Three projects will share a total of £7m in funding from the Department for Education's social care innovation progamme, it has been announced.

Children's minister Edward Timpson said the social care innovation programme is helping to transform children's lives. Picture: Parliament TV
Children's minister Edward Timpson said the social care innovation programme is helping to transform children's lives. Picture: Parliament TV

The money, which will be split between Dorset County Council, Bradford Council, and children's charity Coram, brings the total awarded under the latest round of the innovation fund to £29m.

Dorset Council will use the money to improve outcomes for children and families in the county, including through providing additional training and development for staff, and has been given funding for two years.

Bradford Council has been awarded funding for two years for its Rethinking Social Care project, which aims to improve integrated care for children in the City with complex needs.

Coram will use the money to work with four councils - Northamptonshire County Council, Manchester City Council, Reading Council and Slough Council - to help them make better use of data to improve the stability of long-term foster placements as well as improve post-18 support.

Coram director of operations Renuka Jeyarajah-Dent, said: "We are delighted to receive this innovation grant, which aims to promote the placement of children who cannot live at home, with alternative families who can look after them for the long term.

"The project will focus on long-term fostering and make sure that the best placement is actively pursued to best meet the needs of the child."

Children's minister Edward Timpson, said: "It is fantastic to see the range of projects funded as part of the innovation programme, and it is clear to me that this work is helping to transform children's services.

"We know that children thrive when the professionals who care for them are given the freedom to turn their passion and expertise into providing life-changing support.
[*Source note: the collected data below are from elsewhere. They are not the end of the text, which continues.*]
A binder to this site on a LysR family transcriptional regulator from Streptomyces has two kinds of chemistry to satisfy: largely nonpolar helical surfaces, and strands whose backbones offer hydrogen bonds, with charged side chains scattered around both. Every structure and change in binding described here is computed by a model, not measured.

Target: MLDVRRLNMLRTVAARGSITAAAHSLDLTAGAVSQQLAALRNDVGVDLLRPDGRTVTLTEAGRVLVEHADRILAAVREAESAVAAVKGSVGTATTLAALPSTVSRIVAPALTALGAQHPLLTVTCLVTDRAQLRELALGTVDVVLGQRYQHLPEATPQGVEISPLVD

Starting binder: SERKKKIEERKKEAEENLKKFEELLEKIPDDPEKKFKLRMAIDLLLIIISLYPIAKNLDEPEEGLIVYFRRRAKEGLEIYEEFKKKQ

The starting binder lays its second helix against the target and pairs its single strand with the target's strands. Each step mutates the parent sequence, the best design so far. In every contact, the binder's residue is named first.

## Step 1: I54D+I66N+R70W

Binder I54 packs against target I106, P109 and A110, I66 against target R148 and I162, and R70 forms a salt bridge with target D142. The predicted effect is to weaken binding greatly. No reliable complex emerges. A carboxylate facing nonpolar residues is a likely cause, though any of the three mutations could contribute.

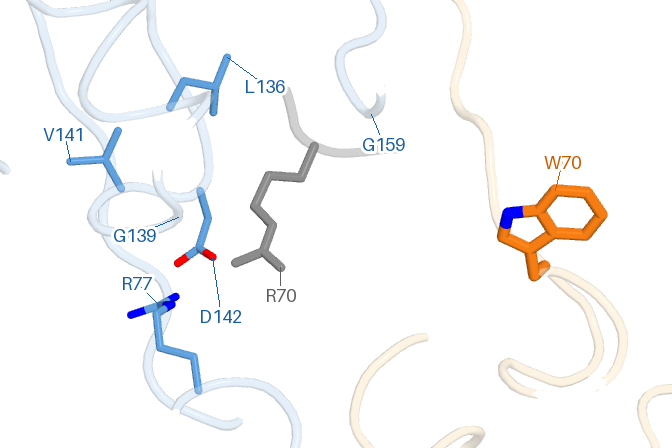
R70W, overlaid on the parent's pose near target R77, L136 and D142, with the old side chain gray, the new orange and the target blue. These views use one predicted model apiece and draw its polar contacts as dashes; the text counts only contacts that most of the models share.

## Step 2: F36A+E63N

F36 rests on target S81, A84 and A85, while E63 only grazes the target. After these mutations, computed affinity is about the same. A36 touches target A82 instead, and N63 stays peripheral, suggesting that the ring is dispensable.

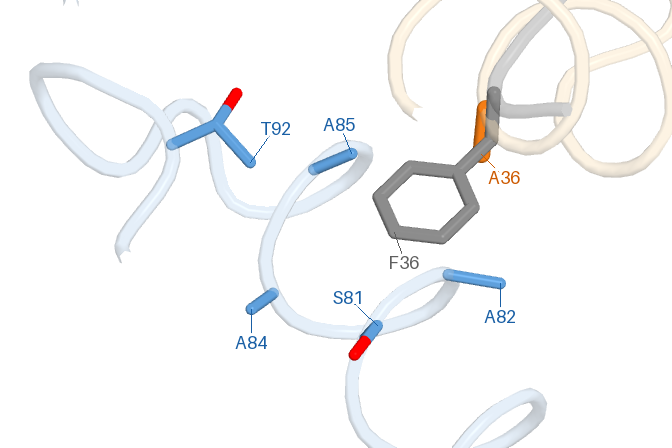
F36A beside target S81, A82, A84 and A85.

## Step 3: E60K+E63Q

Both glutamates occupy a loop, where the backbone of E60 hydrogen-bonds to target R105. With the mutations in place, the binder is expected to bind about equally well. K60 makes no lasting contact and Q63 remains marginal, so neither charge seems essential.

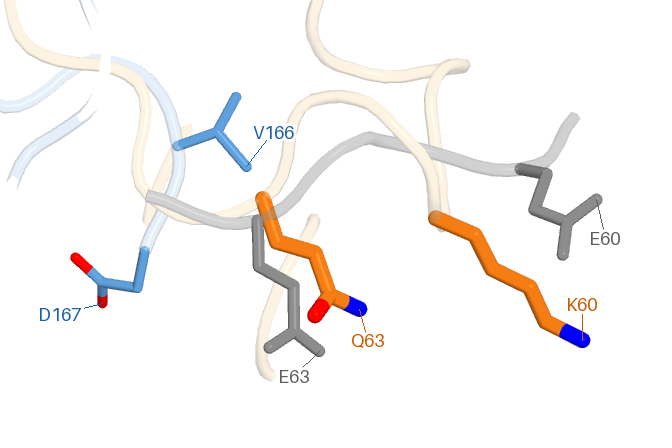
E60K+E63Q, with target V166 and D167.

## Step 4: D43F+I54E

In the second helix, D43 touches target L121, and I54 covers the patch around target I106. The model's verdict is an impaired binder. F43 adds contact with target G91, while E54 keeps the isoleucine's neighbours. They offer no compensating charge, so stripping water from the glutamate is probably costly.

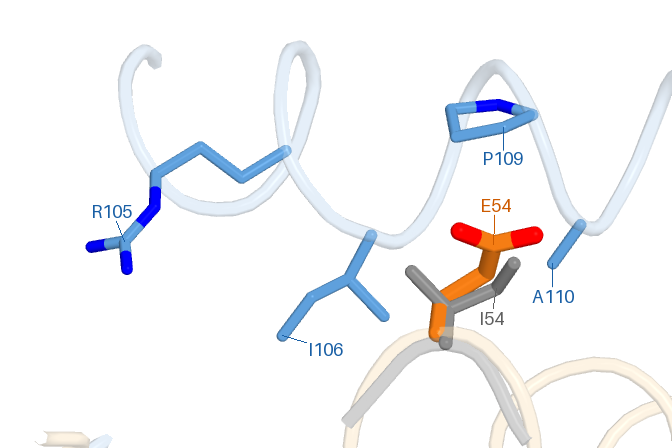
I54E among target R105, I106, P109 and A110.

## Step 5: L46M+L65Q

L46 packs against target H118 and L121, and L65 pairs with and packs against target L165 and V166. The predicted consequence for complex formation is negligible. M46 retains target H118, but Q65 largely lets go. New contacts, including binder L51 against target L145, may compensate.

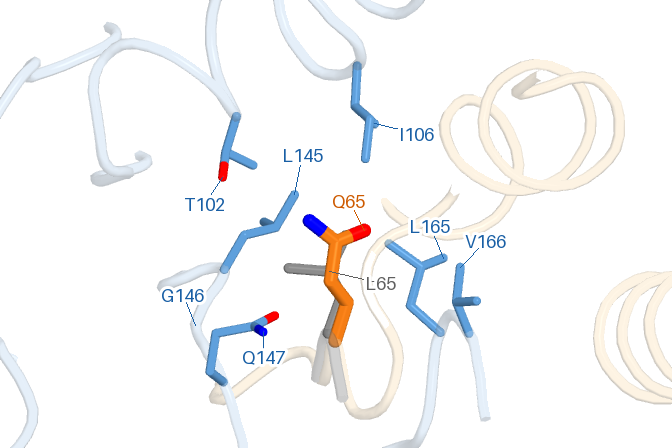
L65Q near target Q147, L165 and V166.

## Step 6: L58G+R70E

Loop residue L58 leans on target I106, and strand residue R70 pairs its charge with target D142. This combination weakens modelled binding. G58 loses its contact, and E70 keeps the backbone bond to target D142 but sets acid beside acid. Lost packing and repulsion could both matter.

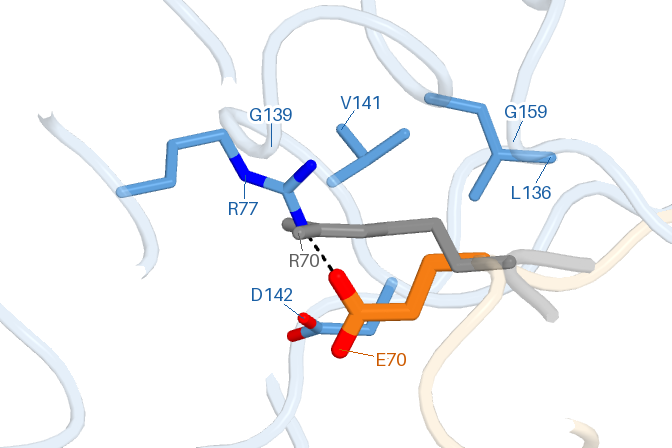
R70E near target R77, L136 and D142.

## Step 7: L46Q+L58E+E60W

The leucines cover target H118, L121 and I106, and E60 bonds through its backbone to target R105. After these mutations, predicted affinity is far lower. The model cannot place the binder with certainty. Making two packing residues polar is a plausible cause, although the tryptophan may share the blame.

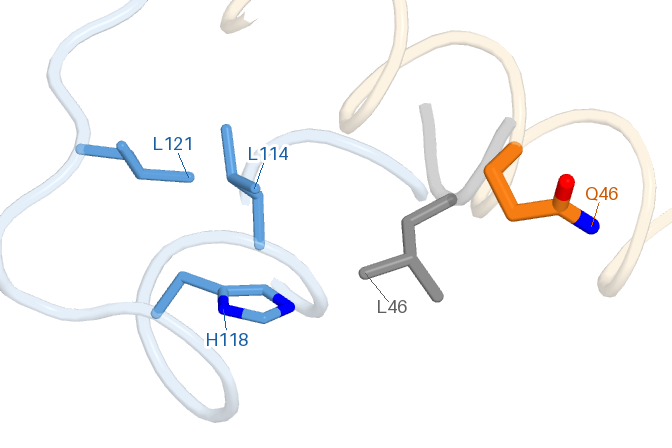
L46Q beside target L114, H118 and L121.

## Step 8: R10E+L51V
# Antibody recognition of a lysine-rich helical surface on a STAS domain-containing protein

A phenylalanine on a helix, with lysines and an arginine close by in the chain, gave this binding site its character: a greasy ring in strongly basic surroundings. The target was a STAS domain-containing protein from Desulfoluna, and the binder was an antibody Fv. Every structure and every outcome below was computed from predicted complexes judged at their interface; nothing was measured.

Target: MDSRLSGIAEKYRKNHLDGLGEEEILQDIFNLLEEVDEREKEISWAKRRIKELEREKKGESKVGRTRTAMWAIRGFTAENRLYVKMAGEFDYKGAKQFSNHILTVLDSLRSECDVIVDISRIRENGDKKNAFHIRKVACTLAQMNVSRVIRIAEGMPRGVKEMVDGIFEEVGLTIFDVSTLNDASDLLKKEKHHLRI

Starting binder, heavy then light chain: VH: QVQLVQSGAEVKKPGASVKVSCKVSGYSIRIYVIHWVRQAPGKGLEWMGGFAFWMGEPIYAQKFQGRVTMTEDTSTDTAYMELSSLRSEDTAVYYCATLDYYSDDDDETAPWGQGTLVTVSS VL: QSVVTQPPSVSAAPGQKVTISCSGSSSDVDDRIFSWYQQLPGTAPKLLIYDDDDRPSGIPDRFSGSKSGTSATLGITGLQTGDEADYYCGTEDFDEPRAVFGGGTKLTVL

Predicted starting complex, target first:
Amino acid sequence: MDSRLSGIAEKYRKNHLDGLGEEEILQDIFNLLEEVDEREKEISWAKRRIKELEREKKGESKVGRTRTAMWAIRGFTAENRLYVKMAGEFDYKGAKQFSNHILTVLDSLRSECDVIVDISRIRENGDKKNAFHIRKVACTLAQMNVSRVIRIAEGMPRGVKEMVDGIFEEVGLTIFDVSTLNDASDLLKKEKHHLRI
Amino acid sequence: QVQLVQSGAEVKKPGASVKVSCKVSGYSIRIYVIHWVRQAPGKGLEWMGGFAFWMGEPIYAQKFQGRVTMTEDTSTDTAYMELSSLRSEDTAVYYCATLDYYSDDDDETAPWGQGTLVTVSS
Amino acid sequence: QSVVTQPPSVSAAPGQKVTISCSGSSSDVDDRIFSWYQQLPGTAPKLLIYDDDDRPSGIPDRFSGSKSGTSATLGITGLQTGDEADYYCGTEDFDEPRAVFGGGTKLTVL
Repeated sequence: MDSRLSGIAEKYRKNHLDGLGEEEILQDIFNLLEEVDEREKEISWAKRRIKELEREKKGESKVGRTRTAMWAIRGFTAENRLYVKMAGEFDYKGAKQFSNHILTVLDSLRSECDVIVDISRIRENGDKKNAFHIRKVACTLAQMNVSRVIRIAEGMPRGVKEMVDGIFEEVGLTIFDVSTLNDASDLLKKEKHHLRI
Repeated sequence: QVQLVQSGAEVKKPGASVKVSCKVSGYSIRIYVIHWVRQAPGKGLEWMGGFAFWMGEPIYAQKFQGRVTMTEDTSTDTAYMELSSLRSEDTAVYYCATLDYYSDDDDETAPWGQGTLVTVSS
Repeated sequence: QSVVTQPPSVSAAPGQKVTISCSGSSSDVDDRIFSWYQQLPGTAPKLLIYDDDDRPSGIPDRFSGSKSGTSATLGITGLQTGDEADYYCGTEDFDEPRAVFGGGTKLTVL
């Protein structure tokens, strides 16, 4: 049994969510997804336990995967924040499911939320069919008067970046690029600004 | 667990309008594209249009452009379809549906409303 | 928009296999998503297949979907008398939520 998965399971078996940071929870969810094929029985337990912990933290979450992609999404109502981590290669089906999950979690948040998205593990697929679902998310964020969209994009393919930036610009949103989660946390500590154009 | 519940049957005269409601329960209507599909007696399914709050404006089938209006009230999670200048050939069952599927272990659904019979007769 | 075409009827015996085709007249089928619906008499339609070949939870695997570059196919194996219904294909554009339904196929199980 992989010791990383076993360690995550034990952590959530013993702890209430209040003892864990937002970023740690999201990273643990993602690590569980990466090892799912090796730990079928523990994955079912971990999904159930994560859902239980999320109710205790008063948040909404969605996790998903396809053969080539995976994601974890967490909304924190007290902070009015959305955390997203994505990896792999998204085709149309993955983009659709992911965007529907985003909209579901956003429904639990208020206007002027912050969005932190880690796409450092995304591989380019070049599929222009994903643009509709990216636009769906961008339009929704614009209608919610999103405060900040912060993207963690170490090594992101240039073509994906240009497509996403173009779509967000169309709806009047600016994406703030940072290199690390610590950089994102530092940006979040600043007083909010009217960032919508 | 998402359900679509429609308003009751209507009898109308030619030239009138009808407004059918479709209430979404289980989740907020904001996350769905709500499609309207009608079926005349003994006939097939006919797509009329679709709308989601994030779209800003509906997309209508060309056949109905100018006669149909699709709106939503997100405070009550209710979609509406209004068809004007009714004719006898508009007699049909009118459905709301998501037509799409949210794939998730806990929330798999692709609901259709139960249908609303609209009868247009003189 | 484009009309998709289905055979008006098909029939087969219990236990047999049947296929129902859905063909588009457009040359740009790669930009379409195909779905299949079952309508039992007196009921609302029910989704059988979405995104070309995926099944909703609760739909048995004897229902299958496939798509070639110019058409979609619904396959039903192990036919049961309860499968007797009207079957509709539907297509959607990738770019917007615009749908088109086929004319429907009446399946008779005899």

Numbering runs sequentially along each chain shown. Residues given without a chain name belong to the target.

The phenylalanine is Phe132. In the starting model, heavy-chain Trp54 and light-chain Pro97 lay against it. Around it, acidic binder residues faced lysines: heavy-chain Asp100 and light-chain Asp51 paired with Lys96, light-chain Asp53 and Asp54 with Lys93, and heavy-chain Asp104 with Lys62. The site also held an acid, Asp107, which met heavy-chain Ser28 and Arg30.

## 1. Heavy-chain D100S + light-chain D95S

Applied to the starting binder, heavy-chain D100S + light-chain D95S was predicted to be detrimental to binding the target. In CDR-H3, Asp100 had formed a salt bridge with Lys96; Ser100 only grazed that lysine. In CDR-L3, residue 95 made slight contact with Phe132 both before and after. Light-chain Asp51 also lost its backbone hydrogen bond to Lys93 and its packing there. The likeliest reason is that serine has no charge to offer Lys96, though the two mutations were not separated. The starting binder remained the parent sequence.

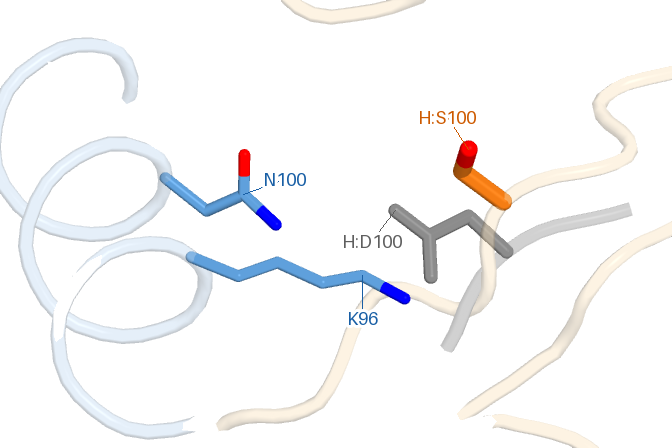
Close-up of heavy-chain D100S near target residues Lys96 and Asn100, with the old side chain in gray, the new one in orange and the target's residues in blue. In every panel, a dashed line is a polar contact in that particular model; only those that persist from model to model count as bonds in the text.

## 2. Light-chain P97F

The department has worked with each one of these projects to look at what we can learn from their ideas, and it is good to see that many of them will continue to support vulnerable children and families in the future."

The first money handed out under the 2016/17 round of the innovation programme, £11m of funding announced last November, went to three of the programme's most successful initiatives and schemes from previous rounds.

This included The Pause Project, which supports women who have already had a child taken into care to break a cycle of repeat pregnancies and care proceedings.

Last April the government pledged to plough £200m for the scheme up to 2020.

* The DfE has contacted CYP Now to clarify that the £1.6m funding for Bradford Council was previously announced as part £11m handed to 19 children's services departments last month.